■ Collected data entries:
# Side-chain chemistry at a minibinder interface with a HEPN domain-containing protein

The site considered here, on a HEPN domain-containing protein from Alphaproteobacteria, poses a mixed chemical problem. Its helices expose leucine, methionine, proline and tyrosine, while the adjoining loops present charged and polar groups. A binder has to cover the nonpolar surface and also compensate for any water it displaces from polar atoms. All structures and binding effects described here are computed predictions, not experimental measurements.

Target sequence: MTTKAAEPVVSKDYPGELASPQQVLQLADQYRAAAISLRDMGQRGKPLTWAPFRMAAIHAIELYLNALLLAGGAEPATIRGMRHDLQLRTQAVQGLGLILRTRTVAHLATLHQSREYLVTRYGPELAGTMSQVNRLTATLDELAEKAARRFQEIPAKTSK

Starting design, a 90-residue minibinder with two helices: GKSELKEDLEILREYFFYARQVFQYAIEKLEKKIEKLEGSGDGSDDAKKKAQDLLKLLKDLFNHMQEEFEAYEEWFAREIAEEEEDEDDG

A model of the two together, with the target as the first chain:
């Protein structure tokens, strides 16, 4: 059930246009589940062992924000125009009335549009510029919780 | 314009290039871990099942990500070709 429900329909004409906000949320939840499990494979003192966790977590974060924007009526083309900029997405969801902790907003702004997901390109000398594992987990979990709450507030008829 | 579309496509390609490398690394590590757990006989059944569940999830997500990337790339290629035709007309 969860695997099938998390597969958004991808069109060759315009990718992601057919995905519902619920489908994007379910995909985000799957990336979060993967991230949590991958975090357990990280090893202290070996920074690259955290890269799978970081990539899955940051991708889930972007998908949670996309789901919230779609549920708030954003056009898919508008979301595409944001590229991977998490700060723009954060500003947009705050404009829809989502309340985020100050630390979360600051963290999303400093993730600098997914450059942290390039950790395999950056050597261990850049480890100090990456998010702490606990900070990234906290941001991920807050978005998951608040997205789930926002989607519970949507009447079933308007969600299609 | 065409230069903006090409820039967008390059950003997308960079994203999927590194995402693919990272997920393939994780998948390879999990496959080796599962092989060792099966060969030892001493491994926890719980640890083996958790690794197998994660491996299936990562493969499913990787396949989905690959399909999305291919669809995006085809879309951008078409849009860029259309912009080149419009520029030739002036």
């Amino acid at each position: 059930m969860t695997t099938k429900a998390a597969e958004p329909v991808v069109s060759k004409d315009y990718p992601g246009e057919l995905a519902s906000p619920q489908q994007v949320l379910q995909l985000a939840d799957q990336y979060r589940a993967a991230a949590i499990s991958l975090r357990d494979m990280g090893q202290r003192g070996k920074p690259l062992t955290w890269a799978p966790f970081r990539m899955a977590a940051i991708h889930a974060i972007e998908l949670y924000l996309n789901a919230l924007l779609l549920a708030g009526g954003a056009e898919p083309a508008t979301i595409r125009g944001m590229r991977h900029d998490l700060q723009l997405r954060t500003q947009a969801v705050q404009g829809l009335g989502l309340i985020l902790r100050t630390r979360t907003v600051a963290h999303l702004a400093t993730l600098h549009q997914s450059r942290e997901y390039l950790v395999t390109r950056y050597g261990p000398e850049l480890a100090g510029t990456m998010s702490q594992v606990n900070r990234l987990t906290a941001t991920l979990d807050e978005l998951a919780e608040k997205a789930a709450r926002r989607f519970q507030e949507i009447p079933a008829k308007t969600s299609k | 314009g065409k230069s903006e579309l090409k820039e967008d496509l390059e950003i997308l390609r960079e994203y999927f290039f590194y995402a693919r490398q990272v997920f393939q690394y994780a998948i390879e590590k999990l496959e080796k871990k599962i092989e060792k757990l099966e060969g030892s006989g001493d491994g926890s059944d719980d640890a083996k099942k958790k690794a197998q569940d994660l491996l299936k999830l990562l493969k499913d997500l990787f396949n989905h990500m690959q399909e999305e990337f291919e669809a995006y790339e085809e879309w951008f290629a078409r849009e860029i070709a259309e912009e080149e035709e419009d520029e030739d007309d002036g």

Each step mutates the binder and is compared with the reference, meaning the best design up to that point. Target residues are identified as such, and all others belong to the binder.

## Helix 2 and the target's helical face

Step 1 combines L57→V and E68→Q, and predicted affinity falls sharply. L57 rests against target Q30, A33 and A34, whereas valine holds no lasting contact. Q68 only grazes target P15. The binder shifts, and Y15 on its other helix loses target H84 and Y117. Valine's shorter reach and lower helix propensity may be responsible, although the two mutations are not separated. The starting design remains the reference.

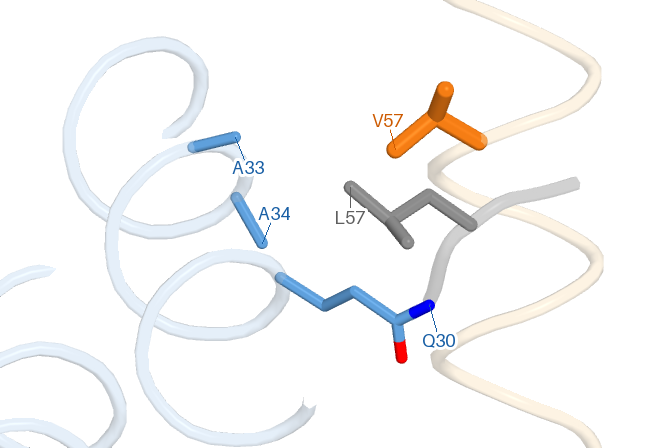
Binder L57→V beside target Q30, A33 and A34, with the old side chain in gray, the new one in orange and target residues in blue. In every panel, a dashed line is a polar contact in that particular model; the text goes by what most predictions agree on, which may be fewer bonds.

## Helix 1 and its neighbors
* * *
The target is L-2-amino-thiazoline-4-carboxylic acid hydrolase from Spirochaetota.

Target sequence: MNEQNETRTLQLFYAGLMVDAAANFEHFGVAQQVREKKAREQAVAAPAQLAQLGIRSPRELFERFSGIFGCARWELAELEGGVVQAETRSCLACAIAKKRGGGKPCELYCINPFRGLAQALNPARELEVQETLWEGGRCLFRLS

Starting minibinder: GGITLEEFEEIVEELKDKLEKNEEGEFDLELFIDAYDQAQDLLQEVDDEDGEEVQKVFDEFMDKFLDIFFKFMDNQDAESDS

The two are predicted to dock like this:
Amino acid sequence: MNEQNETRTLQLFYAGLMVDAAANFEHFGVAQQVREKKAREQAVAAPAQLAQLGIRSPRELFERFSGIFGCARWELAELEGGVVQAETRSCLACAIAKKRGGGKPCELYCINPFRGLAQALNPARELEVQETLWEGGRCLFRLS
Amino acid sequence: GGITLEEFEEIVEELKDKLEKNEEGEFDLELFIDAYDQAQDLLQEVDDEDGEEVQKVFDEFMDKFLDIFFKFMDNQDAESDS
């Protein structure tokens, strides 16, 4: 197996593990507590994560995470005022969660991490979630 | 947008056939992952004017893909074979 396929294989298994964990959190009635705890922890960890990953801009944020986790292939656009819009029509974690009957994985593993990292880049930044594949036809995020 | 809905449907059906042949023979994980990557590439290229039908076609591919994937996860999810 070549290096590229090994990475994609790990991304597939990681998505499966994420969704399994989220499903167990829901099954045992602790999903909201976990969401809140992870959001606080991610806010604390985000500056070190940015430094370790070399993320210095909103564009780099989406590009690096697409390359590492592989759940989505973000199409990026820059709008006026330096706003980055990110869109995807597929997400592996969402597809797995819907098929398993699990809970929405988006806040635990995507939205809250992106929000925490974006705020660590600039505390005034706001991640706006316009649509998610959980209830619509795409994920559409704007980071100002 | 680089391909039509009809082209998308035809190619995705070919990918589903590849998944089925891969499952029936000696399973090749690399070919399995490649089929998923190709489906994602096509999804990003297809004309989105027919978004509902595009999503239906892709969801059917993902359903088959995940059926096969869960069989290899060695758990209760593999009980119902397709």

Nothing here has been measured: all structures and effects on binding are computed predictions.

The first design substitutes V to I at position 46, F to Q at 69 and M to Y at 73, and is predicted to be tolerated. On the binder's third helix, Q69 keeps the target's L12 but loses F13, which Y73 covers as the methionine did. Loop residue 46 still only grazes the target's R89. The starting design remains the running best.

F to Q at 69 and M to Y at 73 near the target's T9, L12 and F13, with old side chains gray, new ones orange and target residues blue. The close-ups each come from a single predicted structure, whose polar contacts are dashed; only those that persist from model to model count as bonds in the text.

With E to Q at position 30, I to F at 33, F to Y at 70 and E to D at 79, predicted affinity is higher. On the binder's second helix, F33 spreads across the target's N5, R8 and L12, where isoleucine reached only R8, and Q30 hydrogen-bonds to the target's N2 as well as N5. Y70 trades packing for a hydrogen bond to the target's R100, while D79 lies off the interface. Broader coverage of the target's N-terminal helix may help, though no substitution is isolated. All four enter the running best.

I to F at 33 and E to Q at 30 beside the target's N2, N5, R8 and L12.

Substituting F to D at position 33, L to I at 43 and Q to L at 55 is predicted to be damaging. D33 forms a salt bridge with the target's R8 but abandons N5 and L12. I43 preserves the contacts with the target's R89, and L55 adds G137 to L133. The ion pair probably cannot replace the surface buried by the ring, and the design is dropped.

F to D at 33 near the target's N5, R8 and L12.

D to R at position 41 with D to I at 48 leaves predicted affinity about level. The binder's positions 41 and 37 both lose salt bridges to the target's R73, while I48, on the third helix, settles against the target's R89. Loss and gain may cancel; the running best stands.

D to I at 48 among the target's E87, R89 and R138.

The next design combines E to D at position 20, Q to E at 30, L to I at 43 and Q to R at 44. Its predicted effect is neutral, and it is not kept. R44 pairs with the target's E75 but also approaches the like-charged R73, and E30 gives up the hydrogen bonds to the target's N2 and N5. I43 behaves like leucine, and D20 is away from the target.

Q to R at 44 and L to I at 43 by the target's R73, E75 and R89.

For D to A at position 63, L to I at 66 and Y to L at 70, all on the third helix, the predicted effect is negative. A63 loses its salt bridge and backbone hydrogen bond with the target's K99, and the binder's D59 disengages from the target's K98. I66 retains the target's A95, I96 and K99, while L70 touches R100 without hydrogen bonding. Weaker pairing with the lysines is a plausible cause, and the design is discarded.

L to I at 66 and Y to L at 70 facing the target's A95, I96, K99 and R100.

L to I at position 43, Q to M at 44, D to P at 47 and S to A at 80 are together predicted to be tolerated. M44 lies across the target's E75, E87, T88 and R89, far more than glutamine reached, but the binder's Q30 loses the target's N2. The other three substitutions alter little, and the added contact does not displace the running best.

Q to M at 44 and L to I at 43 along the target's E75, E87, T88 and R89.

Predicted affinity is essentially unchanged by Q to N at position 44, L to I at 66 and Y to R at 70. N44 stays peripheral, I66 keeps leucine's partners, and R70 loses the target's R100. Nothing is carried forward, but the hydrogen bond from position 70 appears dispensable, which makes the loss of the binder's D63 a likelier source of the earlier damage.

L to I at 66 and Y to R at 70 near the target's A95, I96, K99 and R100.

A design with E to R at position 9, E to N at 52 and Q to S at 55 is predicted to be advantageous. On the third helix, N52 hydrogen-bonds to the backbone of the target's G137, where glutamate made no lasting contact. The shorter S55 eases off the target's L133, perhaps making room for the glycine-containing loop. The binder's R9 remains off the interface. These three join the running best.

■ Activity: Only the lines above from the line with "The site considered" to the line with "A model of the", those two lines included, should be reproduced exactly.

■ Solution to this task:
The site considered here, on a HEPN domain-containing protein from Alphaproteobacteria, poses a mixed chemical problem. Its helices expose leucine, methionine, proline and tyrosine, while the adjoining loops present charged and polar groups. A binder has to cover the nonpolar surface and also compensate for any water it displaces from polar atoms. All structures and binding effects described here are computed predictions, not experimental measurements.

Target sequence: MTTKAAEPVVSKDYPGELASPQQVLQLADQYRAAAISLRDMGQRGKPLTWAPFRMAAIHAIELYLNALLLAGGAEPATIRGMRHDLQLRTQAVQGLGLILRTRTVAHLATLHQSREYLVTRYGPELAGTMSQVNRLTATLDELAEKAARRFQEIPAKTSK

Starting design, a 90-residue minibinder with two helices: GKSELKEDLEILREYFFYARQVFQYAIEKLEKKIEKLEGSGDGSDDAKKKAQDLLKLLKDLFNHMQEEFEAYEEWFAREIAEEEEDEDDG

A model of the two together, with the target as the first chain:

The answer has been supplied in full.